Task
Exercise in exact copying: restate word for word only the lines below from the one containing "Advisor: This candidate" through the one containing "User: What about H:E102W?", omitting any pictures.

-----

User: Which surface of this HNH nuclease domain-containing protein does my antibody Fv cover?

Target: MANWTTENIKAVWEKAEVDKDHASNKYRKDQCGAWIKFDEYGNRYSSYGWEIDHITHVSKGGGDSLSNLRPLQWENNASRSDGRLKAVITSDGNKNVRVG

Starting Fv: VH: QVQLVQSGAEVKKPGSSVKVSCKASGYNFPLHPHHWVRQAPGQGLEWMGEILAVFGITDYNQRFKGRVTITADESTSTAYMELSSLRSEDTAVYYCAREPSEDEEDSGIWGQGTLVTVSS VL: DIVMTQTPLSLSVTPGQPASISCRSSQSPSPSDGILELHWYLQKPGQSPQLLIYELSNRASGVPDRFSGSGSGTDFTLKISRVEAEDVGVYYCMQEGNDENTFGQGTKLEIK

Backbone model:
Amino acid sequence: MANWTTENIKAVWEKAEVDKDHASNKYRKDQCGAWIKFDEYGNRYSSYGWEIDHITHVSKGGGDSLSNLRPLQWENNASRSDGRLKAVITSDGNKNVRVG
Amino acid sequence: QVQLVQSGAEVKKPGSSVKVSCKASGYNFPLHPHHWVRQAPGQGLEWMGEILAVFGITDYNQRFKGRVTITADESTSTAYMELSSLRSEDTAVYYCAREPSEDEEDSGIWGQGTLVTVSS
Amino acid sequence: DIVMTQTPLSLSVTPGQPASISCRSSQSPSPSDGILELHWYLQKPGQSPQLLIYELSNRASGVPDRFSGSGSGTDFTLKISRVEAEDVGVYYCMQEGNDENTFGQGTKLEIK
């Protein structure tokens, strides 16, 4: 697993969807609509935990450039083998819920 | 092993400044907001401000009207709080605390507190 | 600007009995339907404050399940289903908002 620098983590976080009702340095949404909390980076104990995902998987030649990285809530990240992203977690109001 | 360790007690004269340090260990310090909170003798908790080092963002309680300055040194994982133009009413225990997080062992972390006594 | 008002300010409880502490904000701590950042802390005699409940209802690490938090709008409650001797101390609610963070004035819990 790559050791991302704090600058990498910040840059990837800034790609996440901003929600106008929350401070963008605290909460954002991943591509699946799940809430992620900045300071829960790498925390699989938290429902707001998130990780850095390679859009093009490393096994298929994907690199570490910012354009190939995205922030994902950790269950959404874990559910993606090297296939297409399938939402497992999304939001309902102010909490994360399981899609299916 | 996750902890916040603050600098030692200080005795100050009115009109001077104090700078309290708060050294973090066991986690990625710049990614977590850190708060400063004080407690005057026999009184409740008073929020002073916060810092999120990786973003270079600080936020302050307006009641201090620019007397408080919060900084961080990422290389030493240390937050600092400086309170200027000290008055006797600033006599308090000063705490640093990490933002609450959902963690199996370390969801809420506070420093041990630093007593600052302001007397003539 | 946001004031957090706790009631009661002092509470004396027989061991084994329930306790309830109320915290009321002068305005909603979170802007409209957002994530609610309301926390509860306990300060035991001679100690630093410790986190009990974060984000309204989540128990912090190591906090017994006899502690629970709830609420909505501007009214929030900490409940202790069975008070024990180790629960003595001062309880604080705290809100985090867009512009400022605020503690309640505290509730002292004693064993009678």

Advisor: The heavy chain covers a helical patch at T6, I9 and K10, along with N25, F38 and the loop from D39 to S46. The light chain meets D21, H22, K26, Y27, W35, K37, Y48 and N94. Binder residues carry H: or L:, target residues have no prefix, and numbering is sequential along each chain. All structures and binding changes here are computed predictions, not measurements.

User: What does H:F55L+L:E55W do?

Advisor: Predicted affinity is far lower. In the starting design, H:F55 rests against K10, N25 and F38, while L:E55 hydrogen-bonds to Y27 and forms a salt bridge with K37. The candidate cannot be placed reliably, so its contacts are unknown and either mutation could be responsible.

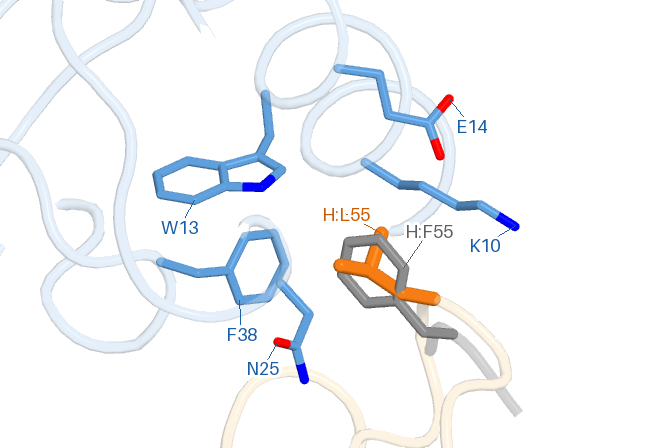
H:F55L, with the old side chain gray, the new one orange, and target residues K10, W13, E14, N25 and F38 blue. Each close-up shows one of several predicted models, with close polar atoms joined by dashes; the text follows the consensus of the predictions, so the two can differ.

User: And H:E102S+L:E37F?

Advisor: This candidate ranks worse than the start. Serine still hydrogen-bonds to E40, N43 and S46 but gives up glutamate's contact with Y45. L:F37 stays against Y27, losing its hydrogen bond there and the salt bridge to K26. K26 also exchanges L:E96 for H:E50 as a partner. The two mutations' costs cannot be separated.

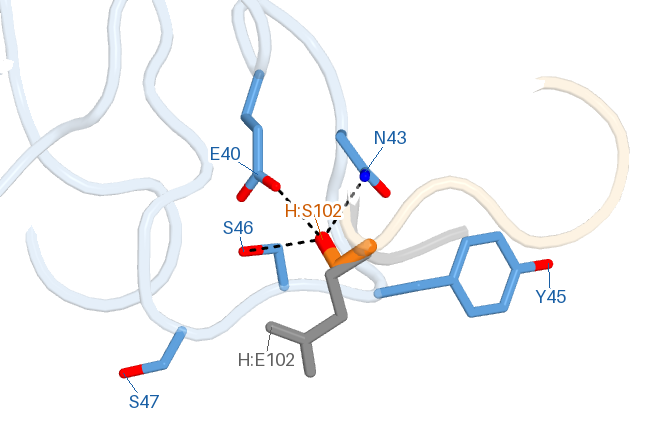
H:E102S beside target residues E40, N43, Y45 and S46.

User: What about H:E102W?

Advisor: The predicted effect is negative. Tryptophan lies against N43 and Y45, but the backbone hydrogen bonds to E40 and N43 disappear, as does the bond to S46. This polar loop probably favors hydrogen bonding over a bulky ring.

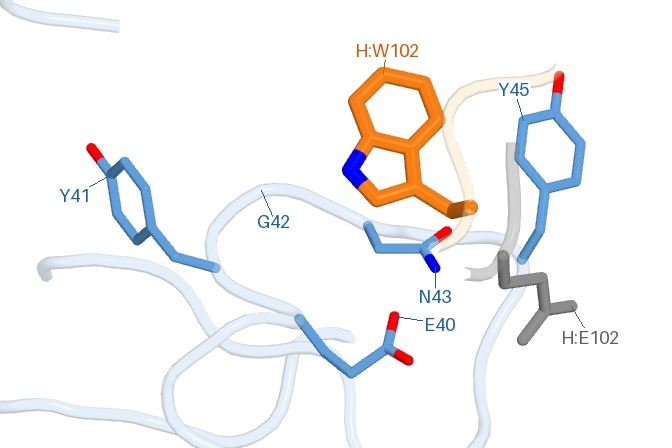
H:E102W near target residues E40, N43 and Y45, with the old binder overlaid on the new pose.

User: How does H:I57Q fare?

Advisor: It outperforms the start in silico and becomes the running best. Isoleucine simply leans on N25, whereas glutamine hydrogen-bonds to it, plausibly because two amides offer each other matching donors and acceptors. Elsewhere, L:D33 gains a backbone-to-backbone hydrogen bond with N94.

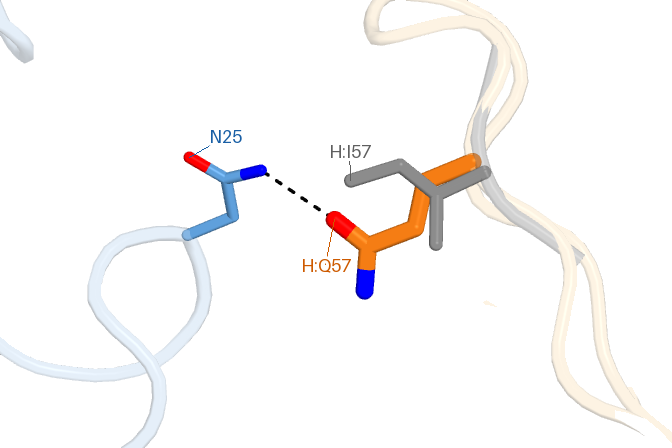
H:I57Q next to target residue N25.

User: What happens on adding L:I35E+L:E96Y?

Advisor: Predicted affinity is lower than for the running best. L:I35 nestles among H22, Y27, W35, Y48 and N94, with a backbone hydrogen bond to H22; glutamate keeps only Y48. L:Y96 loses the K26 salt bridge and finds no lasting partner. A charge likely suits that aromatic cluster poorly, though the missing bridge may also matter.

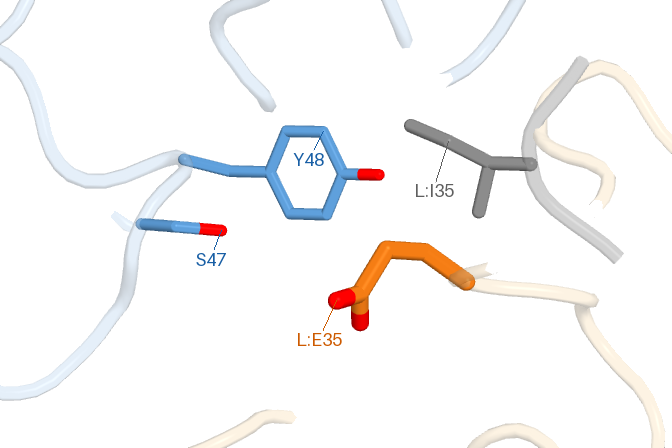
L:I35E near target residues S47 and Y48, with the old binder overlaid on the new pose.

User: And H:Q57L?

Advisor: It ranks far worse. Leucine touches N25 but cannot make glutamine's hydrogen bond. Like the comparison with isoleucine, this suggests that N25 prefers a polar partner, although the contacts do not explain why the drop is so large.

-----

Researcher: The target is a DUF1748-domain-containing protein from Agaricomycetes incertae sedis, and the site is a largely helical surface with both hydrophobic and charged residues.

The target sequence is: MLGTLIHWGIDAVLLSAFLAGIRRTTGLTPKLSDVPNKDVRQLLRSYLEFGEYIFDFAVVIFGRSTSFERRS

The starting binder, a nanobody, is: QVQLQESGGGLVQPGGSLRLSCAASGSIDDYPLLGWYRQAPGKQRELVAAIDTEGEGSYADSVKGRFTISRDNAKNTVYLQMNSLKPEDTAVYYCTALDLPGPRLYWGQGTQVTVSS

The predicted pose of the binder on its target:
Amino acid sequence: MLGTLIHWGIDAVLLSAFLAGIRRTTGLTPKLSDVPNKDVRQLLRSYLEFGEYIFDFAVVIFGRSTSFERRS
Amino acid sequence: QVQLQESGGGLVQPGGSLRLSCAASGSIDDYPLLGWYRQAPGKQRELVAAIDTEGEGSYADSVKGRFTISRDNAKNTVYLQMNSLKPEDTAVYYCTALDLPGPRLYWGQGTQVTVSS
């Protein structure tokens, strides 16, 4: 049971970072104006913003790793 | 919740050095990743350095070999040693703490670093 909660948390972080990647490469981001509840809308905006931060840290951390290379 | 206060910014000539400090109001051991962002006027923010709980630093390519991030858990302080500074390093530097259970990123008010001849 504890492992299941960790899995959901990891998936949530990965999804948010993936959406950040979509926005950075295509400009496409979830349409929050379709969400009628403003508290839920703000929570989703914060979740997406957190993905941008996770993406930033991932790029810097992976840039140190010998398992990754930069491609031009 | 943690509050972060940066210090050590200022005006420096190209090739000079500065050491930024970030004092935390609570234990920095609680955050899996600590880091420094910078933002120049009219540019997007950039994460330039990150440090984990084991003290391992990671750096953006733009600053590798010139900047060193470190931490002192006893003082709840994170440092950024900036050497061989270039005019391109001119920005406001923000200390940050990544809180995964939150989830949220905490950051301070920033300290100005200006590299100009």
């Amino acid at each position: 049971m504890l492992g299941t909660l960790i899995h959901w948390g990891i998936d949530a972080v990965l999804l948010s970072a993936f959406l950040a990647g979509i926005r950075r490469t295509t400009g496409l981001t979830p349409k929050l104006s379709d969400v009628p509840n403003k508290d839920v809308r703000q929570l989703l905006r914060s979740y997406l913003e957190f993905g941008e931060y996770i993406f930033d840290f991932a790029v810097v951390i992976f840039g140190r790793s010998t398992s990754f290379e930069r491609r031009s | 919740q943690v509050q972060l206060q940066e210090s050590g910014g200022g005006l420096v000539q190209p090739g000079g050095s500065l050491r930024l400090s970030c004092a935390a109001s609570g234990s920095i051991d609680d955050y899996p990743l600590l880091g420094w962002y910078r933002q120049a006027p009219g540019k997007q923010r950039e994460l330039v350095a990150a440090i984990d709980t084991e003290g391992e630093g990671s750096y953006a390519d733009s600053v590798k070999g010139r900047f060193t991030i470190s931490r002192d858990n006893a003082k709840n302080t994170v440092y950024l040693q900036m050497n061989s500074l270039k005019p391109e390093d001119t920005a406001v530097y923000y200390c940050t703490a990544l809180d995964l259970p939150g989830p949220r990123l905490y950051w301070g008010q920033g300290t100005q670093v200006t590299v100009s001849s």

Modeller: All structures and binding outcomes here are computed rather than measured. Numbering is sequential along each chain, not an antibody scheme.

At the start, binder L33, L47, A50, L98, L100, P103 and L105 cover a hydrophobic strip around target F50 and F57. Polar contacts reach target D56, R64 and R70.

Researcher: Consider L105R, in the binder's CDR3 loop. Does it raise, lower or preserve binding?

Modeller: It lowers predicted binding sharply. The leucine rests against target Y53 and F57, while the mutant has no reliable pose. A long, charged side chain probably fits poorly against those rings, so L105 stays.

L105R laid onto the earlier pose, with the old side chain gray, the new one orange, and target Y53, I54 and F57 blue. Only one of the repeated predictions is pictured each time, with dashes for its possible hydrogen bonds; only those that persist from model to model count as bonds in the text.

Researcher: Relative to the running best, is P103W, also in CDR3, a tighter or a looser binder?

-----

Answer space
Advisor: This candidate ranks worse than the start. Serine still hydrogen-bonds to E40, N43 and S46 but gives up glutamate's contact with Y45. L:F37 stays against Y27, losing its hydrogen bond there and the salt bridge to K26. K26 also exchanges L:E96 for H:E50 as a partner. The two mutations' costs cannot be separated.

H:E102S beside target residues E40, N43, Y45 and S46.

User: What about H:E102W?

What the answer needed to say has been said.